I have written before how Mama would send my brother, W.B., to meet the peddler by riding our old mule. One day the mule decided to get down and wallow on the ground. W.B. jumped off but not in time to keep the mule from crushing some chickens he was taking to trade with the peddler. He came back home crying knowing how important those chickens were to us getting to buy groceries.
It turned out to be a good thing. We got to eat chicken three times a day for nearly a week. Today, people probably never think twice about going into a grocery store and picking out whatever they need. Wonder how they would do if they had to swap chickens or eggs for groceries?

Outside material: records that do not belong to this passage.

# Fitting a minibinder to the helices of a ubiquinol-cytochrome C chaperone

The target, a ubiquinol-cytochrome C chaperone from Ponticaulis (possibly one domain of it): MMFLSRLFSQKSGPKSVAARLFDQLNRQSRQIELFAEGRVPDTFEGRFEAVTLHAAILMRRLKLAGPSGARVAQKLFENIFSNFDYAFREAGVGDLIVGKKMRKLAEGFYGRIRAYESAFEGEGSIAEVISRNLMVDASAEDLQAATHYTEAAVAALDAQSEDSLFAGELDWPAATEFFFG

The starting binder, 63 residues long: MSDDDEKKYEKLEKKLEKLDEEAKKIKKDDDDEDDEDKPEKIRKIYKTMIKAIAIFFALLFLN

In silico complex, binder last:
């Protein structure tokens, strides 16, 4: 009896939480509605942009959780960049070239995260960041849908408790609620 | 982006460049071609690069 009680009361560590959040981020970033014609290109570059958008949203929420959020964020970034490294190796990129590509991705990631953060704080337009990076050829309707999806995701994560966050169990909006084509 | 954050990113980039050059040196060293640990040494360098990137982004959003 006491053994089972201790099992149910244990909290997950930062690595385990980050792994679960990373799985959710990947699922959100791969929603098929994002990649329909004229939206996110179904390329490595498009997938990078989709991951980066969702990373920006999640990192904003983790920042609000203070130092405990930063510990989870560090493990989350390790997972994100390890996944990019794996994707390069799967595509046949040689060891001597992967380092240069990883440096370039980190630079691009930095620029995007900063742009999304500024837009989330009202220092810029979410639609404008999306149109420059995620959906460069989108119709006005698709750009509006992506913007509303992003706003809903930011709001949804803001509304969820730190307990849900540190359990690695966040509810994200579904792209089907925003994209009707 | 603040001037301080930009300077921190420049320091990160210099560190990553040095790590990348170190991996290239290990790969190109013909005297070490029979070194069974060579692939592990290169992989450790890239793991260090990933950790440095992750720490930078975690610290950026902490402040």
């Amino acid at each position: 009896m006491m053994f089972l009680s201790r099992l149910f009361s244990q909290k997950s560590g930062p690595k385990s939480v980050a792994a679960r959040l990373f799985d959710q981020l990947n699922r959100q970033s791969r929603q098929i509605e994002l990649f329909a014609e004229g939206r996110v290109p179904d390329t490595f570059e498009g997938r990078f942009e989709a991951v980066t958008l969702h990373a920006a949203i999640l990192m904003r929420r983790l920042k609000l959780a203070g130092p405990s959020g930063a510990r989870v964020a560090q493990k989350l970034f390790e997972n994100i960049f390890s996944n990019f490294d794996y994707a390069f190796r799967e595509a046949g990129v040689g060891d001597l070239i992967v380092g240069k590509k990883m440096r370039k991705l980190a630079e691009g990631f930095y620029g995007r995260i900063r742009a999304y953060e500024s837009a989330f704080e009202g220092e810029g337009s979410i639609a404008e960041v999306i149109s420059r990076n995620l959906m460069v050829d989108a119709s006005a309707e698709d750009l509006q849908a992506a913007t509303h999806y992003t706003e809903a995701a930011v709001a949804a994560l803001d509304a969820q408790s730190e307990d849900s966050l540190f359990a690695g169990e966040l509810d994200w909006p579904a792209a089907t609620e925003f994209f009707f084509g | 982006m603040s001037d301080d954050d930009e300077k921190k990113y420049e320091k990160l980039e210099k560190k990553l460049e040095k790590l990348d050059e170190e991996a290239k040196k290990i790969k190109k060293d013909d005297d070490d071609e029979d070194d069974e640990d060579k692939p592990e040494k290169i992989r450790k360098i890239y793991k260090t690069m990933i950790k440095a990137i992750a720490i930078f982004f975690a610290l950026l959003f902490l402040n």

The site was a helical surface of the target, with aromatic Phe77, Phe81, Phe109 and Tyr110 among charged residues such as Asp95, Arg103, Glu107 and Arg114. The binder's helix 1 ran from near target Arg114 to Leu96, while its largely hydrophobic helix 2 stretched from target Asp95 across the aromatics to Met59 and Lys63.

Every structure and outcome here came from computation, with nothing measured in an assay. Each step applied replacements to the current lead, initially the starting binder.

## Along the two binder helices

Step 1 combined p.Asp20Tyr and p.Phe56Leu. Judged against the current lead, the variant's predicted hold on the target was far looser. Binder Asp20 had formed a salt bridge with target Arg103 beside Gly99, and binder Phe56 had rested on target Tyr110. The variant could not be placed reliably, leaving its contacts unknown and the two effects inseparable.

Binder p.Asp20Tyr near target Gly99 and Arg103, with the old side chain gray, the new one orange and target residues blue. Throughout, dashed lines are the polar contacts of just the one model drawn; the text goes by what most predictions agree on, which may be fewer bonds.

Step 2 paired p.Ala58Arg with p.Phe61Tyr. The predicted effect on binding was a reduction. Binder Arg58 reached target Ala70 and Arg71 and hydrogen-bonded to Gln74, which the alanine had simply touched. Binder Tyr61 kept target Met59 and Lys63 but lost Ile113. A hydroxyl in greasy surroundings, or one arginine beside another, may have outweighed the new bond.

I appreciate modern conveniences, but I sometimes wish that life was a little simpler like it was when we lived in Wright Hollow.
My grandson, Randy Vaughn, visited me and then we went to see Clara Mae Hawkins, a longtime neighbor and friend who also lives at NHC. I am so proud of Randy because of his Christian faith and his concern for others. He is active in Memorial Baptist Church on Dale Ridge. I tell Randy that he should be a preacher.

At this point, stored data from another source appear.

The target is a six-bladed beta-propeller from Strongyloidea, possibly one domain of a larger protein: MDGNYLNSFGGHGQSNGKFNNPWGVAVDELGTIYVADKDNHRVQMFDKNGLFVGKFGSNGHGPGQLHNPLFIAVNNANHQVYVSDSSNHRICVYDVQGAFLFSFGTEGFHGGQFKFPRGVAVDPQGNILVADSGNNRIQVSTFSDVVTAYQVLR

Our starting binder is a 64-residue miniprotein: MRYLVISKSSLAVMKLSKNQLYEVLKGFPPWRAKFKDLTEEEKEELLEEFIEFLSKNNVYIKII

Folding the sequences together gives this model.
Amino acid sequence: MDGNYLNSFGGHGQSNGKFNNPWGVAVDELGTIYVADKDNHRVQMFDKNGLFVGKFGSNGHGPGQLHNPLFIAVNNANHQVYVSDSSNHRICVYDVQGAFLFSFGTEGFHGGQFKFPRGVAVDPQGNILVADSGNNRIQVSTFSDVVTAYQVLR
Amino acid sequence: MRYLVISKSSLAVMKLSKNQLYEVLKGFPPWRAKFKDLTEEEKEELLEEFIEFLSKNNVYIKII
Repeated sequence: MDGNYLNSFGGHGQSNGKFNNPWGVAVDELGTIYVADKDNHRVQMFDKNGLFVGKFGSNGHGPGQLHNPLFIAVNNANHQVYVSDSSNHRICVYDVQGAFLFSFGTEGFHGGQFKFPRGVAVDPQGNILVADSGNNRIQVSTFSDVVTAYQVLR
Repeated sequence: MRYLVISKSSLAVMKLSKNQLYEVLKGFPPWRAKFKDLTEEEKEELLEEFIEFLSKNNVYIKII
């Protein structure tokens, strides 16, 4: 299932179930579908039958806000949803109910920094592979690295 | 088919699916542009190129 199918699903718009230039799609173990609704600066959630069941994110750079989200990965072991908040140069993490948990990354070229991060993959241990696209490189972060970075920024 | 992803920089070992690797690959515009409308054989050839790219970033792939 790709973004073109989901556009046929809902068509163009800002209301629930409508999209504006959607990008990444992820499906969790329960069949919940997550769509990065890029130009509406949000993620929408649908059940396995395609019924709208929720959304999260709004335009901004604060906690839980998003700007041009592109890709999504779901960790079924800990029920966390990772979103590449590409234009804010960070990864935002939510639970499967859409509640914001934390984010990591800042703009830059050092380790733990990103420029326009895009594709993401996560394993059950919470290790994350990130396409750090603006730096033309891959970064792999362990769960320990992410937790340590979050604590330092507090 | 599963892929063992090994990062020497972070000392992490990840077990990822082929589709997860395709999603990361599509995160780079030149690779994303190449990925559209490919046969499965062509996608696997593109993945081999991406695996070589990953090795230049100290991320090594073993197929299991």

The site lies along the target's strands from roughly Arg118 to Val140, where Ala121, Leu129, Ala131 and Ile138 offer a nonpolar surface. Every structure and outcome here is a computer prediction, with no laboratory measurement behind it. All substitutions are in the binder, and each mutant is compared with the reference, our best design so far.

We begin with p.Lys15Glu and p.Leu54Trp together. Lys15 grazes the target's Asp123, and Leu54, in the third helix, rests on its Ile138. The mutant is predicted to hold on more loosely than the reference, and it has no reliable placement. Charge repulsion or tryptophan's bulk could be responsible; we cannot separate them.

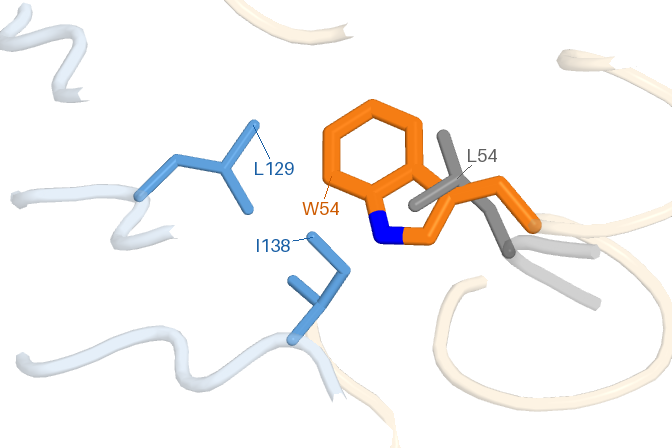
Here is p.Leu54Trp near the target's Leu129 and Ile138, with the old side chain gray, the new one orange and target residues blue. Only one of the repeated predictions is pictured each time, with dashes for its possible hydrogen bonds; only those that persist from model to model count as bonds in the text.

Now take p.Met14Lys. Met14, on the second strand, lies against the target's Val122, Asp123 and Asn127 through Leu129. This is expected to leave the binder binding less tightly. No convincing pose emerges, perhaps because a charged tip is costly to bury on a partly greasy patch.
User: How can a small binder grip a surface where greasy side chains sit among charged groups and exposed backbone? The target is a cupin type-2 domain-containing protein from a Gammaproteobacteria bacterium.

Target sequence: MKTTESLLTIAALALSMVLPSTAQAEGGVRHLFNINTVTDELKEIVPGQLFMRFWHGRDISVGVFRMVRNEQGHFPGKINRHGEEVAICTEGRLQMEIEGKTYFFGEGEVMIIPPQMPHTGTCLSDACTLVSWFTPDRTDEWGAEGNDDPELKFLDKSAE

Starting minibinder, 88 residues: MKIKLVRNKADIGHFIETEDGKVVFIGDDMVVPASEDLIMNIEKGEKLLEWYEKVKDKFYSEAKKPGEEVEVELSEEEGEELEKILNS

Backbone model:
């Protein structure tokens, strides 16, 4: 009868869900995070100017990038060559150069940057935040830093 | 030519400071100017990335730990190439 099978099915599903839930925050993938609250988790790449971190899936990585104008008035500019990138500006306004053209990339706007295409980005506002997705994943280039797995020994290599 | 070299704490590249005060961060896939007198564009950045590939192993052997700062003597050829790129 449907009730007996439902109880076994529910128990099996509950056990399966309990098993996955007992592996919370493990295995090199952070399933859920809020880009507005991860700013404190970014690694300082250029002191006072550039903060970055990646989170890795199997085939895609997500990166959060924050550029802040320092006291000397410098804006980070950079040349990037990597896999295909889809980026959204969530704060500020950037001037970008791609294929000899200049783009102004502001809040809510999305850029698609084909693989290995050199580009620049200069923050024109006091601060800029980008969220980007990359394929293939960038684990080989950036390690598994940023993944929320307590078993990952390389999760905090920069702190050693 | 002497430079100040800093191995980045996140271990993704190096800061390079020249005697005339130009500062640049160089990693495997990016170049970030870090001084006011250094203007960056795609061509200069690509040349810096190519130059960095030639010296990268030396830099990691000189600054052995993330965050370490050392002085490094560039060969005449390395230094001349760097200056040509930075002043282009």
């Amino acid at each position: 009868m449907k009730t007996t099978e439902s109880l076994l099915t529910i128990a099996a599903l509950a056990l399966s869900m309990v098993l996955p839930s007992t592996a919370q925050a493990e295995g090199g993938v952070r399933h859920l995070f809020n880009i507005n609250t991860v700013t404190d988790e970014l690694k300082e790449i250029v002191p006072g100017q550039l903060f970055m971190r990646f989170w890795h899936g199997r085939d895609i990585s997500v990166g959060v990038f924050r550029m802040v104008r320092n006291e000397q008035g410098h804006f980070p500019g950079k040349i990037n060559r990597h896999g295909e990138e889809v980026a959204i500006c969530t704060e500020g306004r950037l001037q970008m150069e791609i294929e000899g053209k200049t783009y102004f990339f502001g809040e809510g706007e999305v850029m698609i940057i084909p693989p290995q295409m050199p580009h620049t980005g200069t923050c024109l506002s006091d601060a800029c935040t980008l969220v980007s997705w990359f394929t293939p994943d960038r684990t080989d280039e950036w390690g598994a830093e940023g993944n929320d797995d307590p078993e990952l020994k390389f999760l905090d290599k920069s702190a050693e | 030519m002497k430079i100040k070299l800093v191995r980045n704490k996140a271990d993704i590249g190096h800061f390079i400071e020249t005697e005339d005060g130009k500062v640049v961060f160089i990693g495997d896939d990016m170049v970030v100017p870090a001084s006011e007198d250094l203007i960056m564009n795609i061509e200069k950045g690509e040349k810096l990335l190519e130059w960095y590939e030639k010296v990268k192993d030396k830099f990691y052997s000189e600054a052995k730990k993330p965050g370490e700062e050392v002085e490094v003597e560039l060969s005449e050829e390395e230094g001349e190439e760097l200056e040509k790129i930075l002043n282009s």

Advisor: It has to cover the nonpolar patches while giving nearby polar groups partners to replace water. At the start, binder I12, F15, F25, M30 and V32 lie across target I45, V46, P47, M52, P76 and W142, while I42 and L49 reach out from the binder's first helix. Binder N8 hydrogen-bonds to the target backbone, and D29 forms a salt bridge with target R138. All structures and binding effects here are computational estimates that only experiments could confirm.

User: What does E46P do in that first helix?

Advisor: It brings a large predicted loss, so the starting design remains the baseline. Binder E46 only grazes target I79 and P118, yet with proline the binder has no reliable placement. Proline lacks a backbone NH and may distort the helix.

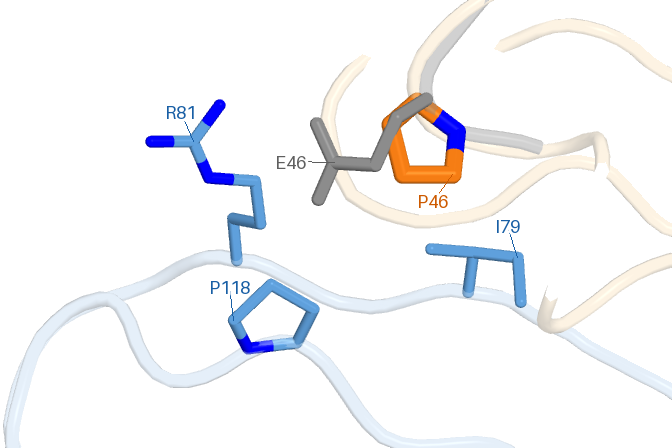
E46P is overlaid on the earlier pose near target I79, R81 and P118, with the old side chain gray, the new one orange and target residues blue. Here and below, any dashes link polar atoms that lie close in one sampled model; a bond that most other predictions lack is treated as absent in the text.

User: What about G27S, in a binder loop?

He was so good to his other grandparents while they were alive. Robert and Lorene Driver lived here at NHC before their passing. They were wonderful people.
Danny and Diane Evans are the proud grandparents of a baby boy born to Nathan and Allie Evans of Cookeville. He weighed six pounds and six ounces. Mother and baby are doing well.
My roommate, Elaise Estes, celebrated her 86th birthday. Her sister, Dinah Cripps and husband, Phillip, brought her some birthday treats. Other family members also helped Mrs. Estes celebrate. Ralph and June Vaughn also came to see us on her birthday and said they have spiritually adopted Mrs. Estes.